Everyone has a story about a child injured playing sports. About eight years ago at Hilmer's school in Arlington Heights, Ill., an assistant football coach watched as his son took himself out of a high school game. The father couldn't believe his son was coming out until the boy blurted out, "I can't get my eyes uncrossed."

The boy fell down on the sideline and was rushed to the hospital, where he was paralyzed on his left side. A blood clot was found on his brain, he slipped into a coma two days later and died five days after the game.

The father coached football a few more years, then became the girls' track coach at the school. He recently coached his daughter at the state track championships. And the younger brother of the boy who died is a freshman running back at the high school.

"Their life has gone on, and sports are still a part of it," Hilmer says.

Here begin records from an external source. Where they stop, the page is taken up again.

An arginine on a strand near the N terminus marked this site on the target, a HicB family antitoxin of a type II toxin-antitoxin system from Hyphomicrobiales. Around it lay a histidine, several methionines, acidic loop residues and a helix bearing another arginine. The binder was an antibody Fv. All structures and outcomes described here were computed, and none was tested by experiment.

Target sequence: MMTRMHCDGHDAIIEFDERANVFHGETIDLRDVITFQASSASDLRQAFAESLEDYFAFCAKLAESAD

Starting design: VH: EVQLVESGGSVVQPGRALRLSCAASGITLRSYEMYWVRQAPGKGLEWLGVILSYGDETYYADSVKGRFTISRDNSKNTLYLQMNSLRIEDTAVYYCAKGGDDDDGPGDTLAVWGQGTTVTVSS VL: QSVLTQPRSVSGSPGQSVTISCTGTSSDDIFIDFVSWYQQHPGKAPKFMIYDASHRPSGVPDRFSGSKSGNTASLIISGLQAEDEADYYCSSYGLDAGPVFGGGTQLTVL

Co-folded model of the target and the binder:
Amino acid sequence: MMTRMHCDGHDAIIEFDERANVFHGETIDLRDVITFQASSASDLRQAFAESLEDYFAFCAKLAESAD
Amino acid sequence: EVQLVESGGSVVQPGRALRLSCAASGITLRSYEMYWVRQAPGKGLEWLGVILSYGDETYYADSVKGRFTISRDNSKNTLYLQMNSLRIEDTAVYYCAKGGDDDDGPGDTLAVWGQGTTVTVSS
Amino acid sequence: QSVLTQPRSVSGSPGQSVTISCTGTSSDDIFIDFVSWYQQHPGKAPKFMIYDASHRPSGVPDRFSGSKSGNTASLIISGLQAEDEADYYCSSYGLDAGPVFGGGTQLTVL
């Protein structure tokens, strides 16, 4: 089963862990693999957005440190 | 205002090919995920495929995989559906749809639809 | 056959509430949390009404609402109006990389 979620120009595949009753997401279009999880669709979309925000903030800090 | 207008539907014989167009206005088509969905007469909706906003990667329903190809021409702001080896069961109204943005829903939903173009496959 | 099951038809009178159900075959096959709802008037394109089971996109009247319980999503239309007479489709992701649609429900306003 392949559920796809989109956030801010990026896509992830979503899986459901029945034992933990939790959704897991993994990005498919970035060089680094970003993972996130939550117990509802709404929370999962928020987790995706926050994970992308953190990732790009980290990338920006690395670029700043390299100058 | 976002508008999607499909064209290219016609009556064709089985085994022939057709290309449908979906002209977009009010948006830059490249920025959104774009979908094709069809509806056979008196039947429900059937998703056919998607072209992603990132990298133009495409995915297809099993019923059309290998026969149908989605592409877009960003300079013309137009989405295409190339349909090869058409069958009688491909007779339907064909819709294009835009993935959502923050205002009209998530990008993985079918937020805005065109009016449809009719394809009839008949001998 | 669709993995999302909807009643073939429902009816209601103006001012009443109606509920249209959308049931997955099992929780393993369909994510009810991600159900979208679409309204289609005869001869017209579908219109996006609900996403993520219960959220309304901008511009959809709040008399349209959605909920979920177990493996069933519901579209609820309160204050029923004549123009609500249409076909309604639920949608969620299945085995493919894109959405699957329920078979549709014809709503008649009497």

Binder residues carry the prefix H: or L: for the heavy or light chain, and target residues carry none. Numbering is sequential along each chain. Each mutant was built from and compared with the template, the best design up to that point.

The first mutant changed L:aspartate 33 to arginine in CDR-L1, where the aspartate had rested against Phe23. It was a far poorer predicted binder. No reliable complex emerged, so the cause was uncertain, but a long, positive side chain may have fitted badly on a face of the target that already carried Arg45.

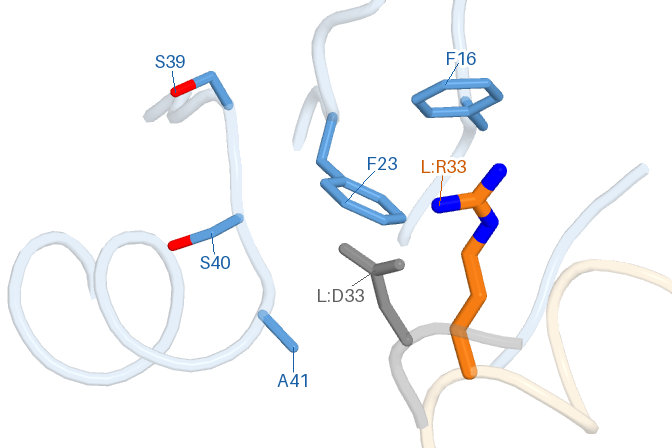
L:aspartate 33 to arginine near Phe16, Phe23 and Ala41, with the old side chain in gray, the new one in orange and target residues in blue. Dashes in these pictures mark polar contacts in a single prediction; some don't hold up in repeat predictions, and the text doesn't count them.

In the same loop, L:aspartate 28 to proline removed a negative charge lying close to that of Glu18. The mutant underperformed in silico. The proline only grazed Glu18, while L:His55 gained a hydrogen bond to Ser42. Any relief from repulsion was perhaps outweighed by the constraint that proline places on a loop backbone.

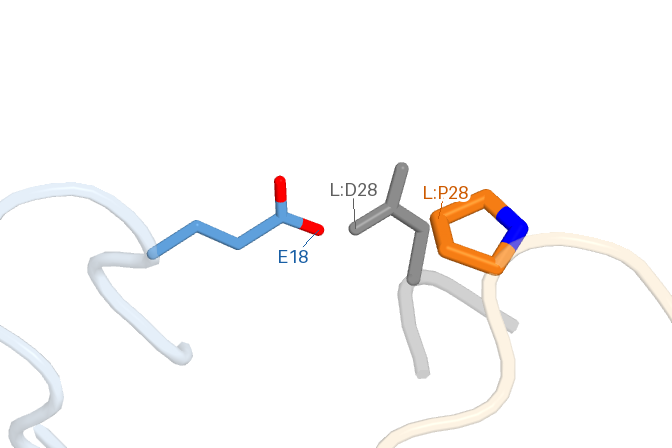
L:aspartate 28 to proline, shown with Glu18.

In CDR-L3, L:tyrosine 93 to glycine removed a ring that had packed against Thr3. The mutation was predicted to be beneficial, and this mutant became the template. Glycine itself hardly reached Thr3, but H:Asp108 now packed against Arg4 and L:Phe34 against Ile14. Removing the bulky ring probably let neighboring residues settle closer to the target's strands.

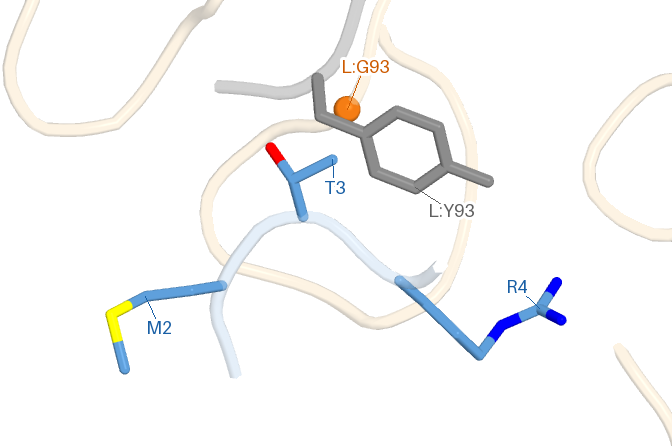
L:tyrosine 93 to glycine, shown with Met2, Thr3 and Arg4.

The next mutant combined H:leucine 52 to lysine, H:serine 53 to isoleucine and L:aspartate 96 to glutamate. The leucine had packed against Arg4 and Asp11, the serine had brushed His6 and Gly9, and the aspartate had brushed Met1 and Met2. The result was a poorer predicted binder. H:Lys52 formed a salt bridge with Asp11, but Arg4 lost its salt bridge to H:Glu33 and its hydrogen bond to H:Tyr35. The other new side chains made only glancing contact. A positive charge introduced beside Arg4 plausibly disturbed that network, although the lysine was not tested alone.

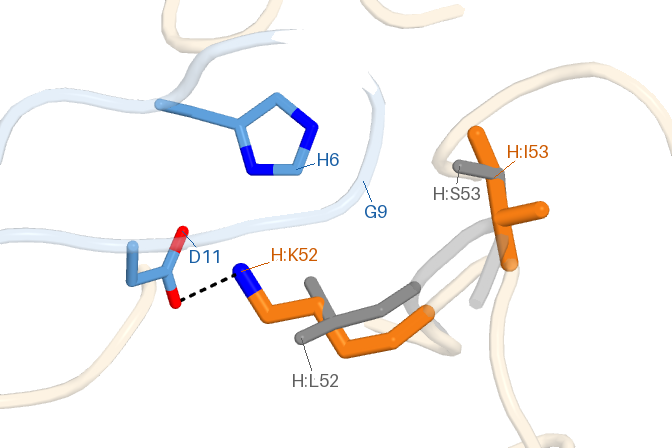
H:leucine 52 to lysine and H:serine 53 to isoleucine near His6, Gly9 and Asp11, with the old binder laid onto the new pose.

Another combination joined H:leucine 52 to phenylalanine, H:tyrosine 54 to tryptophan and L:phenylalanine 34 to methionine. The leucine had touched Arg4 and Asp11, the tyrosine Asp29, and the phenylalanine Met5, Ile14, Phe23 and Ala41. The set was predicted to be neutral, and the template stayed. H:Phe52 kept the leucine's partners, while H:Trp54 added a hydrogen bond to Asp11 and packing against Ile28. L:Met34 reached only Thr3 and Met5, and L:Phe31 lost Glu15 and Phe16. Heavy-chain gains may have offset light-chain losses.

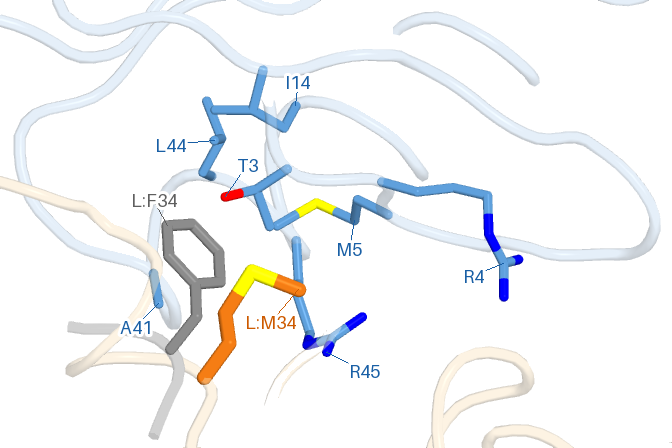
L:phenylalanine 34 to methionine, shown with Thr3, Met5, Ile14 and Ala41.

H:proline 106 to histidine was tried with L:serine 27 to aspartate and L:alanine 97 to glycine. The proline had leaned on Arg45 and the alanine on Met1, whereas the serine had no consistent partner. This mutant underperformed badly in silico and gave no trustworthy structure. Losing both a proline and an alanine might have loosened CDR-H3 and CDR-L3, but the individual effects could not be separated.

"Sometimes, there is no cause, it just happens," he says. "People like to blame football or other contact sports. But sometimes, things just happen."

They happened to Mario Andretti Roberts, named for the race-car driver his father admired. Perhaps with the right coaching, Roberts wouldn't be in a wheelchair now. Perhaps his injury had nothing to do with coaching. Nowadays, Roberts has to rely on friends for everything, to help him pull his pants on, to help him buy food, to help him get around.

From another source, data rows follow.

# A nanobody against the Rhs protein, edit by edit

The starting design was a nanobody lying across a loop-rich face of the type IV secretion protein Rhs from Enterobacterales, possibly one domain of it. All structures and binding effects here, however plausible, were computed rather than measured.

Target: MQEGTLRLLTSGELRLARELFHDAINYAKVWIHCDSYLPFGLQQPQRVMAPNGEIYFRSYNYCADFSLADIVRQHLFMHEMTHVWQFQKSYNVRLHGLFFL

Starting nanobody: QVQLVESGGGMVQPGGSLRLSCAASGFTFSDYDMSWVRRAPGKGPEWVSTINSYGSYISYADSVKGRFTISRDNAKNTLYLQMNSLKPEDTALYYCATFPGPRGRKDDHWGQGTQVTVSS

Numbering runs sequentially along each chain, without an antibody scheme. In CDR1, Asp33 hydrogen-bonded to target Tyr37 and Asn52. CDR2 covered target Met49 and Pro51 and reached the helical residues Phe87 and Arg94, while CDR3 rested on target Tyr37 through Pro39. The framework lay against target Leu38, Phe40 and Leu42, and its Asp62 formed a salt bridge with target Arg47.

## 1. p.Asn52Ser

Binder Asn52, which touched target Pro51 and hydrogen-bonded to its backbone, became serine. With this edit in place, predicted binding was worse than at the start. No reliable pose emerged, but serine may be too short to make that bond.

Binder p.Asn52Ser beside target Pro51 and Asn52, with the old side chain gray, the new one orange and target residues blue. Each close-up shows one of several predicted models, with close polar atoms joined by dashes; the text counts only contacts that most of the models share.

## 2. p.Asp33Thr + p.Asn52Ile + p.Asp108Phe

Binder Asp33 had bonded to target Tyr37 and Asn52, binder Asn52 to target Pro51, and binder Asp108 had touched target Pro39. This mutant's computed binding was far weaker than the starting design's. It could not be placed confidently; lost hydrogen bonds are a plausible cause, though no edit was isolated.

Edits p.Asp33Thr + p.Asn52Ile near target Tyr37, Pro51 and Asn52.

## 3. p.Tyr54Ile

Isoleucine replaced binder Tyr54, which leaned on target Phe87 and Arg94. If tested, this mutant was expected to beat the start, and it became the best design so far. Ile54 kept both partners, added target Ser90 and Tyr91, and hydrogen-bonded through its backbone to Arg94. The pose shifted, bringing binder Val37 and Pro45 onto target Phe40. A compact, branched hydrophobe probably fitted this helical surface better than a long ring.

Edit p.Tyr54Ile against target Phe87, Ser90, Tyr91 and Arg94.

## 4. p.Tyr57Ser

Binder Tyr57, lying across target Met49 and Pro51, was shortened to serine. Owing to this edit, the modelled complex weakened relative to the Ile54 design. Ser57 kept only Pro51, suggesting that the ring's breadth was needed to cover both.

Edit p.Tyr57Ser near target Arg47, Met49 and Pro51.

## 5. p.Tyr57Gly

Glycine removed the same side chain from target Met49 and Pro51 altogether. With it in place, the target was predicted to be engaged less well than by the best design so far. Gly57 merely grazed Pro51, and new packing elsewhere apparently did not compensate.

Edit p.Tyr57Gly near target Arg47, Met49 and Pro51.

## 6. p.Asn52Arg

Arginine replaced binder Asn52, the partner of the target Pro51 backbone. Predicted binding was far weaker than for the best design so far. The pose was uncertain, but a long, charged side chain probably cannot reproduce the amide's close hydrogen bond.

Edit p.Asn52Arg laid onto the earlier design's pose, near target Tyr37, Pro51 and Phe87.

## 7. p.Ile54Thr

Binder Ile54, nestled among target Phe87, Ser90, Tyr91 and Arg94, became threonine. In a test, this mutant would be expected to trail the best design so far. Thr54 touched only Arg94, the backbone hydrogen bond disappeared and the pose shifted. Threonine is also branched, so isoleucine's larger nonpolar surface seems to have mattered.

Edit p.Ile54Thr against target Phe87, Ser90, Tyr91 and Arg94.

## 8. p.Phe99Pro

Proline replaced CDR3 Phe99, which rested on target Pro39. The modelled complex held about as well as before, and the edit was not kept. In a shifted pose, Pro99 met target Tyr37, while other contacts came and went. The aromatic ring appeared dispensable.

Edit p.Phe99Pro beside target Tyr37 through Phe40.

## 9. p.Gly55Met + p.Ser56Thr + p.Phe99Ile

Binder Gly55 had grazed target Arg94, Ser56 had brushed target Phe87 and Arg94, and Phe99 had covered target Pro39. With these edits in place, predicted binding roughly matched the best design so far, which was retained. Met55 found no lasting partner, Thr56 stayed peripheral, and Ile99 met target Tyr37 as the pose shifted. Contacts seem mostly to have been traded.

"The only difference between me and the next guy is that he walks through the door, and I roll through it," he says. Before, he was 175 pounds. Today, he weighs about 135. "I wish I could be big," he says. "I wish I could be in the weight room right now. I wish I could be like I was.

"It used to bother me that I always had to have someone around," he says. "Now I say, 'I'm paralyzed. I don't want sympathy. I'm okay. I'm doing fine. If I need help, I'll ask for it."

Christine Brennan, a sportswriter for The Washington Post, covers football and the Olympics.

Wrestling: Bone fractures, strained and torn ligaments, dislocated joints.

Basketball: Bruises from falling and colliding; sprains in shoulders, elbows, knees and ankles.

Diving: Occasional head or neck injuries, usually in unsupervised setting.

Gymnastics: Injuries from falling; torn cartilage, fractures.

Hockey: Bruises and lacerations from collisions; sprained knees, ankles.

Soccer: Most injuries below the waist; sprains, torn ligaments and contusions.

Golf: Occasional muscle strain, stretched tendons

Tennis: Wrist and shoulder problems, mostly from repetitive movement.

Running: Musculoskeletal pains and injuries due mainly to improper warm-up and overexertion.